十三阿哥不喜毛會光,跟我一般都是單獨相處,只留他的隨身侍衛遠遠跟從,他有時動情,少不得流露親熱意思,而我因上月月事沒來,很是虛驚一場,更充分體會到一個老問題:避孕還是很重要的,不成功,便成"人"。因此在我沒研究出避孕藥的有效配方之前,他進我退,無論如何也是死活守緊。碰到他要的急了,我只說怕疼,而他憐我新近病了一場,身子的確嬌氣不少,便也不怎樣堅持。
然而我千躲萬躲,最怕的事還是發生了。
我知道四阿哥遲早會來找我,但我沒料到,他要麼不出現,一出現就是尷尬時候。
我為人念舊,搬進隨園後仍住在我當初住過的後院小樓。
接連幾場雪後,天冷更生倦怠,我每晚只搜羅了一大堆吃喝玩藝待在房裡看書睡覺,安心養膘。

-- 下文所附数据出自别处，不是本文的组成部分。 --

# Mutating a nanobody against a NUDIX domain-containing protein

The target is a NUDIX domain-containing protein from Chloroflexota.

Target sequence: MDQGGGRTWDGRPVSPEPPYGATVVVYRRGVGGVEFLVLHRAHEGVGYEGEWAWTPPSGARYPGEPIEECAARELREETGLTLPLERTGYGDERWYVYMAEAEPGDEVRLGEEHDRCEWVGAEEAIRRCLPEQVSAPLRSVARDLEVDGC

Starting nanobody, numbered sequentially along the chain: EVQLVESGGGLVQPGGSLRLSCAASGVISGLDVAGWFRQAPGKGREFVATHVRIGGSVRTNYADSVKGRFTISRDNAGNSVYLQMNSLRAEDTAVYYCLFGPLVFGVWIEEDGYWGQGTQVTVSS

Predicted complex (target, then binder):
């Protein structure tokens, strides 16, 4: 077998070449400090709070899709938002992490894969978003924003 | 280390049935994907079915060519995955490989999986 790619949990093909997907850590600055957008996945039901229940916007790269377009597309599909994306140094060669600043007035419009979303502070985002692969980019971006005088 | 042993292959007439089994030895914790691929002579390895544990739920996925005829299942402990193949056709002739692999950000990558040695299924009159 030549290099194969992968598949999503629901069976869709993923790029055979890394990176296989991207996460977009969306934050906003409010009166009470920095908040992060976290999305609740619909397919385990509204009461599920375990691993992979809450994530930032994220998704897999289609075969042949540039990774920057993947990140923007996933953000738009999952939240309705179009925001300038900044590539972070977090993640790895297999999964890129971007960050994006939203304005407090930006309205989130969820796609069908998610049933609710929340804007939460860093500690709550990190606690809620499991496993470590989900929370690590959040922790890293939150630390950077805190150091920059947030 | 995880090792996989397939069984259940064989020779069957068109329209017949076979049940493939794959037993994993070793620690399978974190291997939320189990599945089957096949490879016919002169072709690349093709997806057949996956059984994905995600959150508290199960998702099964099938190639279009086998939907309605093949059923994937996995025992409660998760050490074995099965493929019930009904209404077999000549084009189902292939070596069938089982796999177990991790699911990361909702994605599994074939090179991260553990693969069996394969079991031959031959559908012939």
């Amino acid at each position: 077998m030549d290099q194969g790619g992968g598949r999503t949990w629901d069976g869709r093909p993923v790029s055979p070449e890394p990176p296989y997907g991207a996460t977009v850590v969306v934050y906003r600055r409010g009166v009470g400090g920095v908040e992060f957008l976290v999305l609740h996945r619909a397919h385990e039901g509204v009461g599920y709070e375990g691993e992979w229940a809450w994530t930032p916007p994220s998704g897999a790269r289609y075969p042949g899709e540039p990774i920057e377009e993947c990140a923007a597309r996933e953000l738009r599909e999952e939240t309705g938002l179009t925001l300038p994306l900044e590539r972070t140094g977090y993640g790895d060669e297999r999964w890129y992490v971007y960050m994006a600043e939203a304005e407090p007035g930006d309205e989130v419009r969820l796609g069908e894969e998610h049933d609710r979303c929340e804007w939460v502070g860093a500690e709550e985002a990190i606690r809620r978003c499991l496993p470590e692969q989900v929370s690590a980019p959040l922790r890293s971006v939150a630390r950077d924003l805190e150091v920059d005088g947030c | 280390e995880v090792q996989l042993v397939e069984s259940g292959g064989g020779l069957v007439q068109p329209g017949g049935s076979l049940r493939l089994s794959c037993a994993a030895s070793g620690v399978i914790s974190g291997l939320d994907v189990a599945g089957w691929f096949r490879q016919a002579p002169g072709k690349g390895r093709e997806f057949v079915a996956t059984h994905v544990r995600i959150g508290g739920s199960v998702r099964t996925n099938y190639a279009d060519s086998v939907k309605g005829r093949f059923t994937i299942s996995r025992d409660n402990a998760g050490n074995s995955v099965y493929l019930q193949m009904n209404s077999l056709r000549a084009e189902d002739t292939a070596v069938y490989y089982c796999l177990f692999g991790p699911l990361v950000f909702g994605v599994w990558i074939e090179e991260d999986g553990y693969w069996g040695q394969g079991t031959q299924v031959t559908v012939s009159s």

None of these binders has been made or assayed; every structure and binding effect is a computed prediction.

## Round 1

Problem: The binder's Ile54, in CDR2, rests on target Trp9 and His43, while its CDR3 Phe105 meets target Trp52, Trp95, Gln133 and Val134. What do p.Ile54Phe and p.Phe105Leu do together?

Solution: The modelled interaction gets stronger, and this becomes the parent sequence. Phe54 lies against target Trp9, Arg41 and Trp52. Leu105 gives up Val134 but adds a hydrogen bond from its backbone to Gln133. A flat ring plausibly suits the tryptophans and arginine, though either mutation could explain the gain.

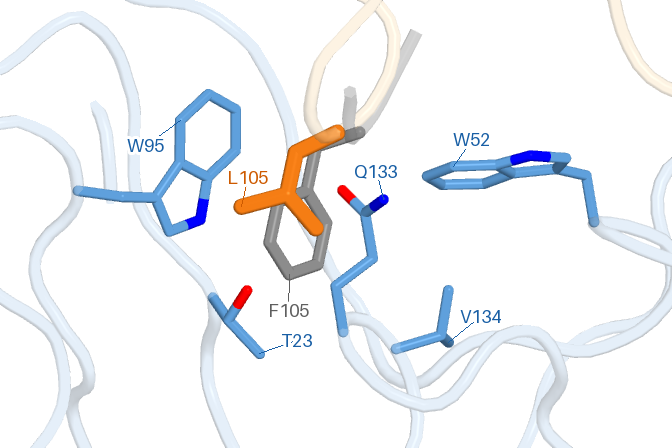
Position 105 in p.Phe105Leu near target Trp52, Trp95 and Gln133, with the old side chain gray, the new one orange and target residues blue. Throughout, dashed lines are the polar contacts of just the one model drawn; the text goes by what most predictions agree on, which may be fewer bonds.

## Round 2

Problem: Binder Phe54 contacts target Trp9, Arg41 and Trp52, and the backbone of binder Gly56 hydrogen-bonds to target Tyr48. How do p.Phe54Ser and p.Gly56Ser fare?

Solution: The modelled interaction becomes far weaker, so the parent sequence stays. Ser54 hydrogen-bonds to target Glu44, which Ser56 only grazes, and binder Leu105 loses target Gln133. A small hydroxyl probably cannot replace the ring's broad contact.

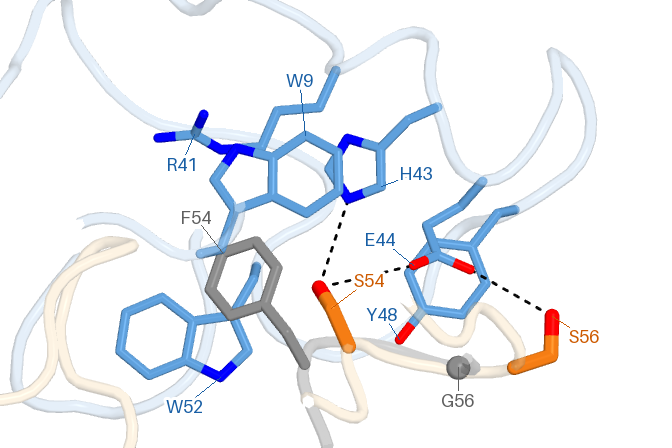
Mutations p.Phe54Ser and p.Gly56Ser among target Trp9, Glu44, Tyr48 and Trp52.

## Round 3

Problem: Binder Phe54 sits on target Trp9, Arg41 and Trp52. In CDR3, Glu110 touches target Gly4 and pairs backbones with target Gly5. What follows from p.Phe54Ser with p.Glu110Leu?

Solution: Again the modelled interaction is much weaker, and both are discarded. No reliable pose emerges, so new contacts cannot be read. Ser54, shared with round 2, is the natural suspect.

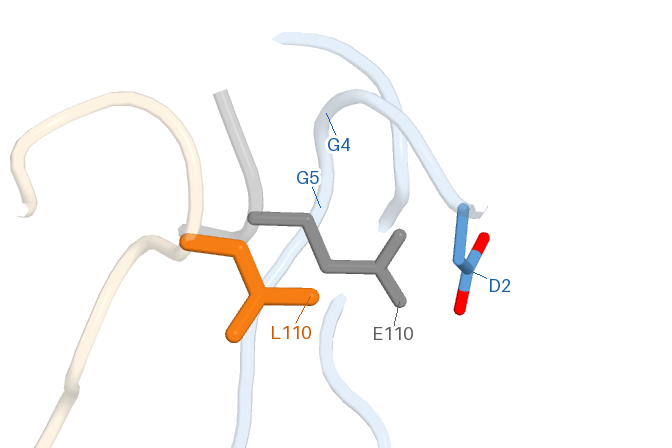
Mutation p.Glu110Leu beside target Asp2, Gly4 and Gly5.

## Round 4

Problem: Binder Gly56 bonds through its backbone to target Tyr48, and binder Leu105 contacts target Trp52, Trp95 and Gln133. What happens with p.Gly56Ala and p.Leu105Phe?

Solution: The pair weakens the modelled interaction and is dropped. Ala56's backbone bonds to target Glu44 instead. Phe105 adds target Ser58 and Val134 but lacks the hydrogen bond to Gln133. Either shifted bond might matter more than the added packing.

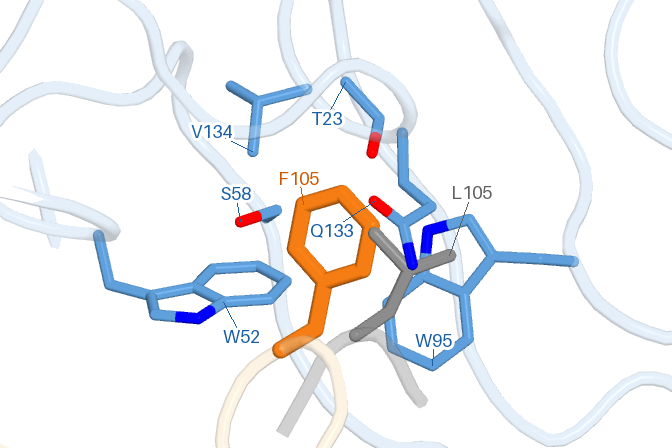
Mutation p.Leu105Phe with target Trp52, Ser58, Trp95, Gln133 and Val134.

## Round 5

住在隨園,別的好處不算什麼,洗浴很是方便,小樓最東邊就是一間浴室,房門相通,白爐子是各房都生起的,浴完不用出走道吹風,直接可在樓上幾間房內躥來躥去,溫暖的一塌糊塗。吸取我去年剛進四貝勒府就差點栽個跟頭的教訓,不管二阿哥怎麼說,我橫豎不要宮女服侍,康熙也不來管我這個,於是我隨園裡的下人都是太監,起初我要洗浴,居然驚現兩名小太監被派在浴房裡號稱服侍我更衣盆浴,差點沒被我左右開弓踹下樓去,發過一回脾氣,就清靜了,反正熱水供應充足,我哪次單獨洗澡都能慢慢磨上一個時辰不止。我每隔三天洗浴一次,這日晚飯後又是老規矩洗到戌時末才爬出大浴盆。
水氣熱過了頭,我暈乎乎穿上袍子,一面拿大塊布擦著頭髮,一面走回睡房,剛繞過那面十三阿哥送來慶我喬遷之喜的紅木雕花鑲嵌緙絲絹繪美人屏風,便赫然見著我床榻前有一人背對我而立。——四阿哥?
四阿哥都進我房裡來了!下面守樓的毛會光怎麼不汪汪一聲?那些守後院的太監又在幹嗎?